Я не смею ни на кого взглянуть. Мне хочется влезть в печку и сгореть в ней вместе с поленьями. С каким презрением все они, должно быть, смотрят на меня. В особенности мой учитель, Гумилев. Я чувствую себя навсегда опозоренной. И все же до меня доносится сквозь шум крови в ушах:
Золотистого меда струя из бутылки текла
Так тягуче и долго, что молвить хозяйка успела…
Голос Мандельштама течет как эта «золотистого меда струя», и вот уже я, забыв, что я «навсегда опозорена», вся превращаюсь в слух, и мое сердце вслед за орфической мелодией его стихов то взлетает ласточкой, то кубарем катится вниз.
Да, я забыла. А другие? И я осторожно оглядываюсь.
Но оказывается, что и другие забыли. Не только о моем неуместном выступлении, но и о моем существовании. Забыли обо всем, кроме стихов Мандельштама.
Гумилев каменно застыл, держа своими длинными пальцами детскую саблю. Он забыл, что ею надо поправлять мокрые поленья и ворошить угли, чтобы поддерживать огонь. И огонь в печке почти погас. Но этого ни он, и никто другой не замечает.
Ну, а в комнате белой, как прялка стоит тишина,
Пахнет уксусом, краской и свежим вином из подвала.
Помнишь, в греческом доме любимая всеми жена,
Не Елена, другая, как долго она вышивала…
Мандельштам резко и широко взмахивает руками, будто дирижирует невидимым оркестром. Голос его крепнет и ширится. Он уже не говорит, а поет в сомнамбулическом самоупоении:
Золотое руно, где же ты, золотое руно?
Всю дорогу шумели морские тяжелые волны,
И покинув корабль натрудивший в морях полотно,
Одиссей возвратился, пространством и временем полный.
Последняя строфа падает камнем. Все молча смотрят на Мандельштама, и я уверена, совершенно уверена, что в этой потрясенной тишине они, как и я, видят не Мандельштама, а светлую «талассу», адриатические волны и корабль с красным парусом, «пространством и временем полный», на котором возвратился Одиссей.

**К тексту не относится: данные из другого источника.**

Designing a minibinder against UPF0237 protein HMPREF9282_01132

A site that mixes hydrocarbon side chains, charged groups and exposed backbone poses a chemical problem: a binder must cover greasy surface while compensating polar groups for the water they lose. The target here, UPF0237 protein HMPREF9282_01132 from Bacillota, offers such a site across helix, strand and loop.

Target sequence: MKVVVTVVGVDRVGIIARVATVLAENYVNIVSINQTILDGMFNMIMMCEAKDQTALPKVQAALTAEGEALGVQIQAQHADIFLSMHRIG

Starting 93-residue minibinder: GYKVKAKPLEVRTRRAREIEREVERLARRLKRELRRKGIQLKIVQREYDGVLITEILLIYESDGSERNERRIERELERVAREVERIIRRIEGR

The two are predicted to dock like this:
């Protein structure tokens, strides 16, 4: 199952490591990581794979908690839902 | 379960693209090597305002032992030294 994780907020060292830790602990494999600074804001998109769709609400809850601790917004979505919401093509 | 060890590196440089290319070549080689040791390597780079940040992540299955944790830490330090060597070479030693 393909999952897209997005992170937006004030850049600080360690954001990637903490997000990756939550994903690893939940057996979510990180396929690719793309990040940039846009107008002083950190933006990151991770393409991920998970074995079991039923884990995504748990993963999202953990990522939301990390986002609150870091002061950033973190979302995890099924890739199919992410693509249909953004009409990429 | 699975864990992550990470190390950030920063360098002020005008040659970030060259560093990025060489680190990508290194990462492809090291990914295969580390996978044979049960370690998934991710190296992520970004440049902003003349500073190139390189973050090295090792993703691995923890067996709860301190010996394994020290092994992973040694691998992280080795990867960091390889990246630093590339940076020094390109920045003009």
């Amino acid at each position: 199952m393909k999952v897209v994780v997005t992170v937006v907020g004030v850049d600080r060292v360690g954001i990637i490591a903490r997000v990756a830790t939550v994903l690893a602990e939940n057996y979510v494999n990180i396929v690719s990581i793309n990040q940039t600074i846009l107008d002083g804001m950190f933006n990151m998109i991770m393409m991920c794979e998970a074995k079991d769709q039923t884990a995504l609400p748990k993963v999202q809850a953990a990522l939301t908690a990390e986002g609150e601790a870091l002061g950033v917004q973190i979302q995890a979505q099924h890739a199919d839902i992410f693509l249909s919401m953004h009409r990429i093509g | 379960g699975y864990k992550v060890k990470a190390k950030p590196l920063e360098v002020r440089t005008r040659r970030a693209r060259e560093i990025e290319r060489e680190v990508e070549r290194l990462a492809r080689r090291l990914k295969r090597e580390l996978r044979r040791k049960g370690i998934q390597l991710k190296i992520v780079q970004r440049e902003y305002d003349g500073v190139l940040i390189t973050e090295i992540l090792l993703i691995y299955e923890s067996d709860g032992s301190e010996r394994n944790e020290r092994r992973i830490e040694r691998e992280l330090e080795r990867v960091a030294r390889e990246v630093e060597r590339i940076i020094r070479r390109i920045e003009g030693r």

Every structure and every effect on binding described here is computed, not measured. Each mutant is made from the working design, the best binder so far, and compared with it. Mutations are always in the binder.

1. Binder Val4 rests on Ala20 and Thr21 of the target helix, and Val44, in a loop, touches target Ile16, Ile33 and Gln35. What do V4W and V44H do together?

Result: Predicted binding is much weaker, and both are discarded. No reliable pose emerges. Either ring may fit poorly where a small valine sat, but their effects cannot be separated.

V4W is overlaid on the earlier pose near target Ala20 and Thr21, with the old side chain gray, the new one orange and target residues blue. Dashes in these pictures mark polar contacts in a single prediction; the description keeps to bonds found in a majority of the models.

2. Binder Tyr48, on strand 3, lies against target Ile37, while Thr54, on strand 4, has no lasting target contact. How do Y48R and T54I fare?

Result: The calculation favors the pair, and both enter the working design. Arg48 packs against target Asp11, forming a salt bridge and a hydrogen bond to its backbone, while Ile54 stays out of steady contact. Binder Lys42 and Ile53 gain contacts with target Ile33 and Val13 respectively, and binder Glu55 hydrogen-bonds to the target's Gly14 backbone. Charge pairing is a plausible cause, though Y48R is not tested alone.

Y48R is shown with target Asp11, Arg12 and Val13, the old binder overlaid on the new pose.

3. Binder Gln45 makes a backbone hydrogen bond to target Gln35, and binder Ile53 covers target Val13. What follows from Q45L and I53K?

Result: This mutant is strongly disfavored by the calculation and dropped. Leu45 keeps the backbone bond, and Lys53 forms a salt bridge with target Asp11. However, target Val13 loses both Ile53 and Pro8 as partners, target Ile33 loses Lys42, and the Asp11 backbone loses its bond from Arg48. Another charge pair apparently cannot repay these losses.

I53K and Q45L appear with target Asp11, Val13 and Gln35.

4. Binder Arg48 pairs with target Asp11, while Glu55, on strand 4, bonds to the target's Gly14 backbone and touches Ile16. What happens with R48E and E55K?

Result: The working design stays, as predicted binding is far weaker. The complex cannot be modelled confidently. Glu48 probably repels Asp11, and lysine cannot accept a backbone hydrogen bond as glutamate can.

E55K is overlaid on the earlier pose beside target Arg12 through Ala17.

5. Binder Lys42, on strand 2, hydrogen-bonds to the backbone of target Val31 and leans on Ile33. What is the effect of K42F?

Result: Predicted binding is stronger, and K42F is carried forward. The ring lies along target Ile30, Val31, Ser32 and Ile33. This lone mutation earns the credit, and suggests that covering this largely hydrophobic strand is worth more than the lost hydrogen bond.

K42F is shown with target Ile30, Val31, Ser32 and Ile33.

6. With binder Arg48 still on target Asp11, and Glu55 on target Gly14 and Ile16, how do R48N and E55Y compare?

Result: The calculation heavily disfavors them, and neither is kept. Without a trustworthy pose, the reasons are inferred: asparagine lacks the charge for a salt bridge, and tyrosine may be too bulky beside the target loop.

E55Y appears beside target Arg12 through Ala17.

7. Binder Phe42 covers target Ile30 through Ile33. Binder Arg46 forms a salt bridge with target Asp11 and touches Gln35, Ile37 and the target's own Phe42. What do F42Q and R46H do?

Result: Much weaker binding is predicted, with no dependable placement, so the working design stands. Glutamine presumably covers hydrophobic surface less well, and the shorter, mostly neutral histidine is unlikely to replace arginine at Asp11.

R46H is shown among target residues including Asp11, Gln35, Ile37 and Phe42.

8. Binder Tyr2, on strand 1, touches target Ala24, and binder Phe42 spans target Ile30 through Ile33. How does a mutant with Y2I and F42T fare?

Мандельштам нервно шарит в кармане пиджака в поисках папиросы, как всегда напрасно. Я вскоре узнала, что папирос у него никогда нет. Он умудрялся забывать их, добытые с таким трудом папиросы, где попало, отдавал их первому встречному или просто терял, сунув мимо кармана.

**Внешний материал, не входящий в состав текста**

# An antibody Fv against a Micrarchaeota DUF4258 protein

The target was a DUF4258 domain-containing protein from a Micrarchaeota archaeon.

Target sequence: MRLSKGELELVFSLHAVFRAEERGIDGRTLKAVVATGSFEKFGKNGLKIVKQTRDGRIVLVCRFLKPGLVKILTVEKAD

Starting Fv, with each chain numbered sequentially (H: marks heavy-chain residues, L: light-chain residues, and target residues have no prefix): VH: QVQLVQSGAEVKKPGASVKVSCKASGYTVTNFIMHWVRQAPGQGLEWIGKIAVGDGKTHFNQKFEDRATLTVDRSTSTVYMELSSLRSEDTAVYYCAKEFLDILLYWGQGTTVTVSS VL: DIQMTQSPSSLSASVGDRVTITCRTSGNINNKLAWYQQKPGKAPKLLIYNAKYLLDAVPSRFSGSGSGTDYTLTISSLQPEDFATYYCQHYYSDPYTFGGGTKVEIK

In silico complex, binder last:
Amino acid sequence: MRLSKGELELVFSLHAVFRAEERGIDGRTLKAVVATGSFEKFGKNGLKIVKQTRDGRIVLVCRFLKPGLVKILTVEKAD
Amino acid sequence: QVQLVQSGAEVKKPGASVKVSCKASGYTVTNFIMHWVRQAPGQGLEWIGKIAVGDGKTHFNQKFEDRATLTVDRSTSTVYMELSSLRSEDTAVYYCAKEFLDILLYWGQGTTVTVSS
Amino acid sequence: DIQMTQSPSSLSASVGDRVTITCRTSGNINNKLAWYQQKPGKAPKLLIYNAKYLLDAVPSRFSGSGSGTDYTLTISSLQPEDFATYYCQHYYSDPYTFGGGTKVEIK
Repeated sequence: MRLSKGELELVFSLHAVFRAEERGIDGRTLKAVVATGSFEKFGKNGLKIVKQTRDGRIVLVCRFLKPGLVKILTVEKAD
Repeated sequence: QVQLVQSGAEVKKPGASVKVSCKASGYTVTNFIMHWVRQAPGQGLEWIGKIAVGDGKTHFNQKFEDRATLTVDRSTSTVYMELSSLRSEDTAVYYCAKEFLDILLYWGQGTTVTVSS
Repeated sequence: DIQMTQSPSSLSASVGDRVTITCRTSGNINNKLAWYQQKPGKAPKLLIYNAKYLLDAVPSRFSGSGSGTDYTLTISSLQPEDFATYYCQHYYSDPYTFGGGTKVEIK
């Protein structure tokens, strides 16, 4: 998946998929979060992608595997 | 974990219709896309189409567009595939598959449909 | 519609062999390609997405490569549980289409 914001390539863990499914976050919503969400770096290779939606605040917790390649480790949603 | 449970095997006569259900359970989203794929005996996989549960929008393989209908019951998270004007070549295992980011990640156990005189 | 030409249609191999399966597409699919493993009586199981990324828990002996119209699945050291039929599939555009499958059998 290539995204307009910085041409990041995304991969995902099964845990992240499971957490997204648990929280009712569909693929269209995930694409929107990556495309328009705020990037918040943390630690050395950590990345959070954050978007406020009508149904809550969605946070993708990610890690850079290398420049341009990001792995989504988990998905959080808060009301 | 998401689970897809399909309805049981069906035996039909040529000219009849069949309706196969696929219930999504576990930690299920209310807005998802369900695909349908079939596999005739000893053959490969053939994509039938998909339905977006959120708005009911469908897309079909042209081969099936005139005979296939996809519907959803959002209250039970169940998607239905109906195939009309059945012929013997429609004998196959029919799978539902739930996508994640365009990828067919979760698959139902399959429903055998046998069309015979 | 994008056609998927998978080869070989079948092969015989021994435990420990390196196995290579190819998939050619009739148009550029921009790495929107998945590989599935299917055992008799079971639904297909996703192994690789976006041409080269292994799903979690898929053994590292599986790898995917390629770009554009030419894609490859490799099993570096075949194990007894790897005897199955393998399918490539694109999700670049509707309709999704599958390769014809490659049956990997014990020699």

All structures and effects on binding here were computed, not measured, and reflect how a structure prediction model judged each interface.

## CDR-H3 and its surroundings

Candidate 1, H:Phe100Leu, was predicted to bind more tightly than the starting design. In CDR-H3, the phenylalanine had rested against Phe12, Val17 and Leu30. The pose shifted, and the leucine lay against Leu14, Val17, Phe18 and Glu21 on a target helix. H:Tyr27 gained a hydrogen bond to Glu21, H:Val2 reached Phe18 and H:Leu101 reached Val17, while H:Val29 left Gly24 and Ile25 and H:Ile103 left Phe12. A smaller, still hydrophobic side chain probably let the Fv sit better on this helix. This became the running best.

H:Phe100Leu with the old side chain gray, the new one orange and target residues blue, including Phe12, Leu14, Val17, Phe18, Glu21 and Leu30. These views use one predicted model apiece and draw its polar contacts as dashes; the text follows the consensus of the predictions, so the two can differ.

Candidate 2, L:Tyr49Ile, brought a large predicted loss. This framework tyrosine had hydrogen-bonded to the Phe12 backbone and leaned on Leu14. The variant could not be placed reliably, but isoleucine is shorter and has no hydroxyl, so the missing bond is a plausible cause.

Гумилев засовывает ему папиросу в рот и зажигает ее.
— Кури, Осип, кури! Ты заслужил и еще как заслужил!
И тут, во все еще потрясенной тишине раздается спокойный, слегка насмешливый голос Георгия Иванова:
— Да. И это стихотворение тоже пример того, что прекрасное не требует изменений. Все же я, на твоем месте изменил бы одну строчку. У тебя:
Ну, а в комнате белой, как прялка стоит тишина
По-моему будет лучше:
Ну, а в комнате белой как палка стоит тишина.
Мандельштам, жадно затянувшийся папиросой и не успевший выпустить изо рта дым, разражается неистовым приступом кашля-хохота: — Как палка! Нет, не могу. Как палка!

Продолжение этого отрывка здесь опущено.